On the platform, these interactions are performed through standard ML APIs, allowing applications and tools to interact with deployed models using industry-standard protocols, such as Open Inference v2 protocol. This enables easy integration of machine learning capabilities into applications, automation pipelines, and development tools without requiring custom APIs.
Using the available runtimes, users can configure and deploy models directly through the platform by specifying only a small set of parameters such as the model name, runtime type, and optional runtime arguments.
This approach enables no-code or low-code model deployment, where the platform automatically handles the underlying infrastructure required to run the model, including container configuration, API exposure, and runtime orchestration.
Different runtimes support different types of machine learning workloads. The following examples illustrate typical runtime tasks that can be executed on the platform using either the platform SDK or the core console UI.
Scikit-Learn Model Serving
The sklearnserve runtime is commonly used for serving scikit-learn models for classification, regression, and clustering tasks. Applications can send feature vectors and receive predictions through standardized prediction APIs.
Example runtime tasks
Classification predictions
Applications send feature data to generate classification predictions.
Example: - Train a breast cancer classifier, deploy it as a REST API service.
From the Core Manage UI, users can create a model serving task of kind 'sklearnserve+serve:run'.

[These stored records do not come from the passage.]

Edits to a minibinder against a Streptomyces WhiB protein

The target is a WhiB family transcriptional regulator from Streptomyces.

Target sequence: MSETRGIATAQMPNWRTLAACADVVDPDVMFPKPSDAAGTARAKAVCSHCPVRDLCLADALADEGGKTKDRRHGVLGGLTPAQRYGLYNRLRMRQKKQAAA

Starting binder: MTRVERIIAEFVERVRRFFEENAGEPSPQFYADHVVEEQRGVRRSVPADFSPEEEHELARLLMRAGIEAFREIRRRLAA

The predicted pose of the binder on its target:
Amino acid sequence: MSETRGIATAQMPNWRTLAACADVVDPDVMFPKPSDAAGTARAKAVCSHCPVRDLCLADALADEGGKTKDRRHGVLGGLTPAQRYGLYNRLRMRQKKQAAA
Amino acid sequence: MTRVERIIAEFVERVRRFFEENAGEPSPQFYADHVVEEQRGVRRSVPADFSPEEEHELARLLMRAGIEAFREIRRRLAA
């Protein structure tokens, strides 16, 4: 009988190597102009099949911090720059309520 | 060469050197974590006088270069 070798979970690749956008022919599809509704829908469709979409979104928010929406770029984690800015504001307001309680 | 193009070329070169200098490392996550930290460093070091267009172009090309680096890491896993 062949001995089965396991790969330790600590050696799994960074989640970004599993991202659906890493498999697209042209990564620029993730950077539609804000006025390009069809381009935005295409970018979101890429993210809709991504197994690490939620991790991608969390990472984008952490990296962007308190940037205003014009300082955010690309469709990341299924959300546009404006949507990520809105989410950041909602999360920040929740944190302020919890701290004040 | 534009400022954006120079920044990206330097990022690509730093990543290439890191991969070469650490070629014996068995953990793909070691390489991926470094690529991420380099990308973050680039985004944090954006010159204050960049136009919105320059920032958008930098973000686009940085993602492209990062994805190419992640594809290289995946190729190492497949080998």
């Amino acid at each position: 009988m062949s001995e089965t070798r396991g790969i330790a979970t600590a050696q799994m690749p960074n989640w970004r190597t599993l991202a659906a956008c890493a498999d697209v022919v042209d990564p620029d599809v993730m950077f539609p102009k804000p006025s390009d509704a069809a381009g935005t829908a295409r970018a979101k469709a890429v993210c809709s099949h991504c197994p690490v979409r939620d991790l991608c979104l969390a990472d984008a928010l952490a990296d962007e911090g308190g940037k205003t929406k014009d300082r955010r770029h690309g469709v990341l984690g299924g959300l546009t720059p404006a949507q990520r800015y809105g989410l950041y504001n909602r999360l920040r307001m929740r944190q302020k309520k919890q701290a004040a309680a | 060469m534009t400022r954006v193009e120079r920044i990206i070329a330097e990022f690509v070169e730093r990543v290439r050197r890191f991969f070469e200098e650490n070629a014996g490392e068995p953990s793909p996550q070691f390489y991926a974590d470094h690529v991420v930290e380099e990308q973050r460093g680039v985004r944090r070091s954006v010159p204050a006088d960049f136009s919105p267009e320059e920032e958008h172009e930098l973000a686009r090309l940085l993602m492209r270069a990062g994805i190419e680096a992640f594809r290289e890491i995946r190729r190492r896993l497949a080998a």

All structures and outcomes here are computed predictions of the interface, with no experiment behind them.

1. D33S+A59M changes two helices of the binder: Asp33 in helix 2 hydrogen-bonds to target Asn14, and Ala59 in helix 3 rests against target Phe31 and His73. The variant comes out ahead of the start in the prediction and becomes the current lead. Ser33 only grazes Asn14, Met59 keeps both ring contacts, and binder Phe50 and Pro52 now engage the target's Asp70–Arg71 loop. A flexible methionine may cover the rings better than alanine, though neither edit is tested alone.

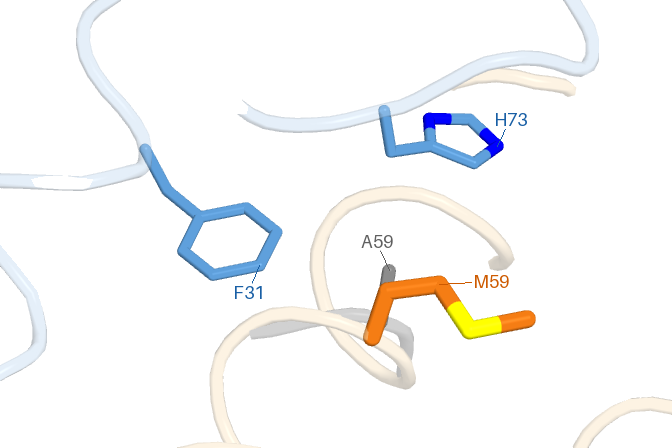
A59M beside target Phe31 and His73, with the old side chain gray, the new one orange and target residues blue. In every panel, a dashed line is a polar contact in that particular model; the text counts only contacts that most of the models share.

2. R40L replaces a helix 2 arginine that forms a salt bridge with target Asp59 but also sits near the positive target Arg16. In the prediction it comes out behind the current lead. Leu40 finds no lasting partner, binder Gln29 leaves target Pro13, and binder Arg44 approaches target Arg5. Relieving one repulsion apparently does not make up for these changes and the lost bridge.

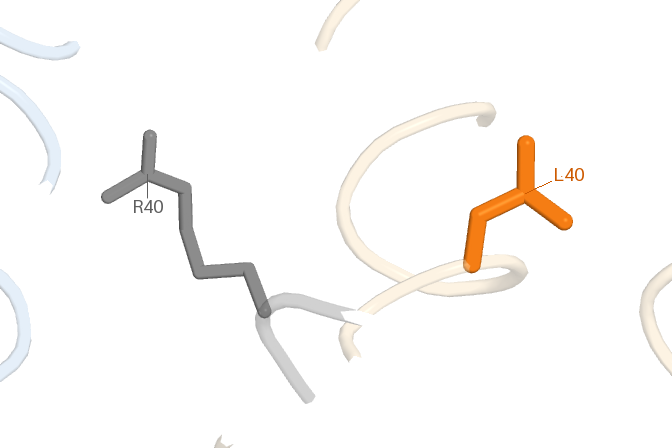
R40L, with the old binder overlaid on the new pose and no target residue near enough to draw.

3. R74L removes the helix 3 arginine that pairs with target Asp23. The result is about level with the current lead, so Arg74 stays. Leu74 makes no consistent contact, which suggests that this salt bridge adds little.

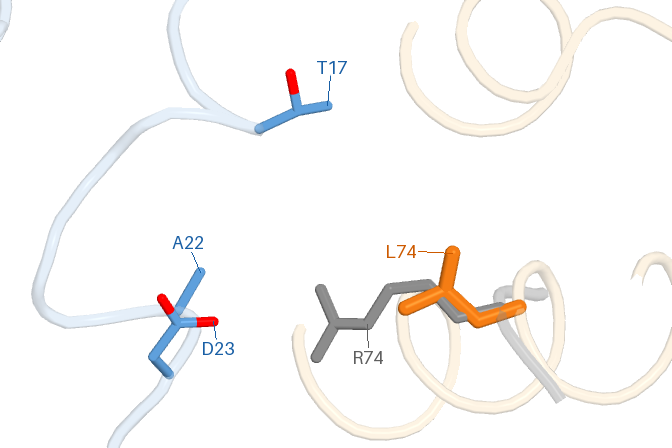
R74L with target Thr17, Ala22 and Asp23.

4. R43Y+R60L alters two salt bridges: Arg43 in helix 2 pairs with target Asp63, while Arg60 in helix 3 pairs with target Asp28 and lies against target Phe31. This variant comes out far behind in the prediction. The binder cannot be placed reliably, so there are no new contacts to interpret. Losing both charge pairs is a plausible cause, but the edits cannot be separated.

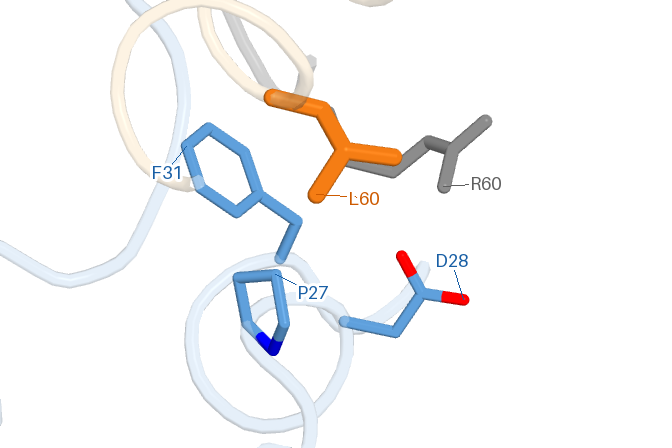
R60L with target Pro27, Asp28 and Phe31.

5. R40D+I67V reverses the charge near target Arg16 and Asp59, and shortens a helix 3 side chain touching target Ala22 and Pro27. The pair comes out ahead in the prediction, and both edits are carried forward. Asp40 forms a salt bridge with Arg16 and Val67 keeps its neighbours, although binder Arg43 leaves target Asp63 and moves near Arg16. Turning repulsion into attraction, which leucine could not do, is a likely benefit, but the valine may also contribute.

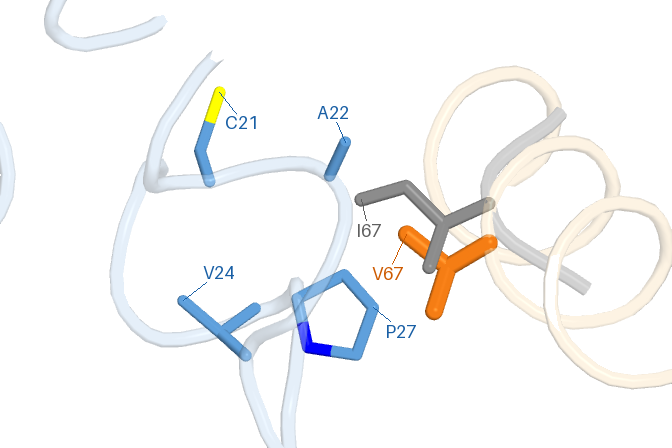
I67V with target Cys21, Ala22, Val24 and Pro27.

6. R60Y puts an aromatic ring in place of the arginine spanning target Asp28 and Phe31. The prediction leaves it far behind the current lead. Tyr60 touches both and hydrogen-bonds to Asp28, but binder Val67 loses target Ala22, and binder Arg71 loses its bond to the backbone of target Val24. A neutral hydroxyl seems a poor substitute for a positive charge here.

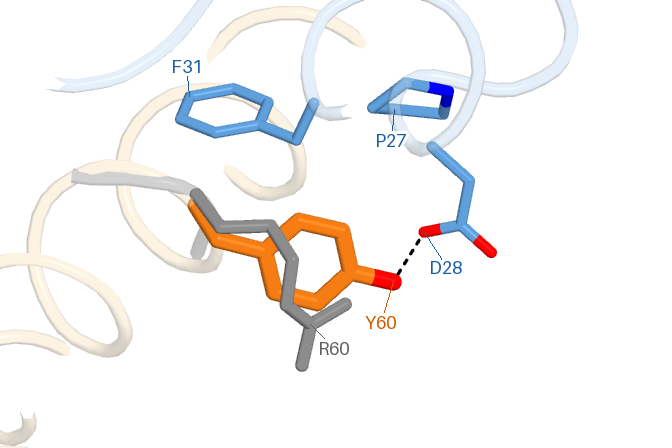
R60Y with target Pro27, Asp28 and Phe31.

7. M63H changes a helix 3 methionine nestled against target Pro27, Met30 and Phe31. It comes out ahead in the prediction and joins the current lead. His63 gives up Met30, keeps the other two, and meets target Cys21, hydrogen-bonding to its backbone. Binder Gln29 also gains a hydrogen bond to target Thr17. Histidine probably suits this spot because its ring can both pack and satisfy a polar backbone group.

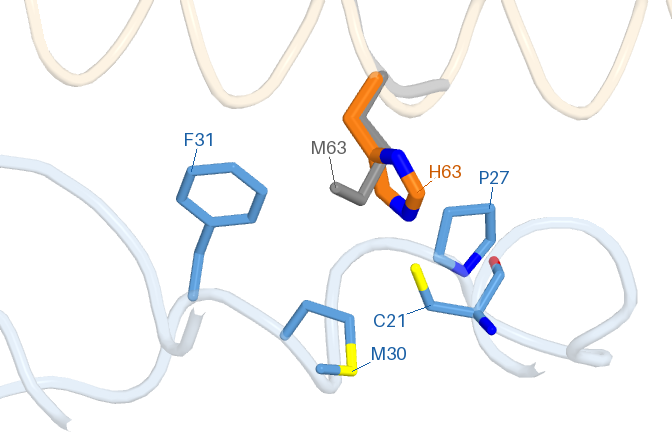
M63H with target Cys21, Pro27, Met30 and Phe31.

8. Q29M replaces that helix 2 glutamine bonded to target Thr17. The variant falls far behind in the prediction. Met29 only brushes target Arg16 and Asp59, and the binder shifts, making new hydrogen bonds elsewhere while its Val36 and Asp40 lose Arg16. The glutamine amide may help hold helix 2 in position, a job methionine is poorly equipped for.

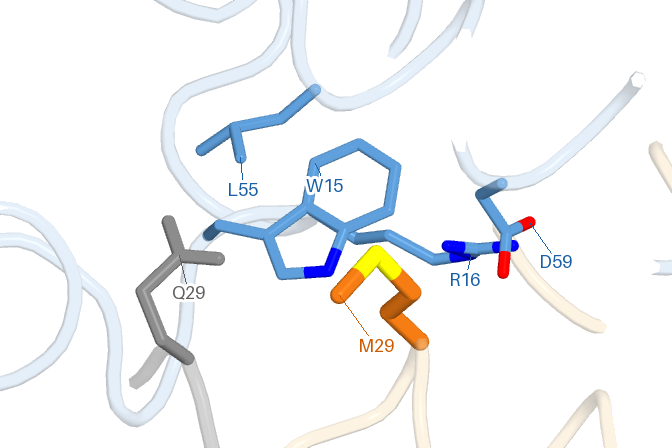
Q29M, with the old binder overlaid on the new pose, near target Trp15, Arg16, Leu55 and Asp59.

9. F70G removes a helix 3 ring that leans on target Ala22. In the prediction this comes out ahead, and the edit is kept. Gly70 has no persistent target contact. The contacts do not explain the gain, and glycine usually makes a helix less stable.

Users can view the API endpoints for their deployed services in the 'services' tab.

MLflow Model Serving
The mlflowserve runtime is designed for serving models tracked and logged with MLflow, supporting multiple frameworks including scikit-learn, TensorFlow, PyTorch, and XGBoost. These tasks can be executed through MLflow's standard serving API.
Example runtime tasks
Multi-framework model serving
Applications send inference requests to models regardless of the underlying framework.
Example: - Train an iris classifier (e.g., scikit-learn), log the model with MLflow, and deploy the logged artifact as a REST serving endpoint.
From the Core Manage UI, users can create a model serving task of kind 'mlflowserve+serve:run'.

Users can view the API endpoints for their deployed services in the 'services' tab.

Custom Model Serving
It is possible to expose a custom model through the python serverless or openinference runtimes. In the first case, the API is not limited to a specific format or protocol, and it is possible to define arbitrary HTTP API for interacting with the model. In the second case the exposed API is defined by the Open Inference v2 protocol, and allows for both HTTP and gRPC protocols. A custom model can be loaded from a local file or from a remote URL.
Example runtime tasks
- Train a computer vision object detector using HuggingFace transformers library and publish the model on huggingface.co
- Define a Python inference function that accespts the image as byte array input and returns a prediction
- Define the corresponding input and ouptu tensor definitions and deploy the function using the Open Inference runtime.
Summary
On the DigitalHub platform, machine learning models can be served using multiple runtimes while maintaining consistent prediction API interfaces. This enables applications to perform various ML inference tasks without changing client-side integration.
| Runtime | Example Tasks |
|---|---|
| sklearnserve | classification, regression, clustering |
| mlflowserve | multi-framework serving, model versioning, A/B testing |
| python serverless | custom model serving |
| openinference | custom model serving with Open Inference v2 protocol |
Note: Refer to the Tutorial section for more detailed usage and examples.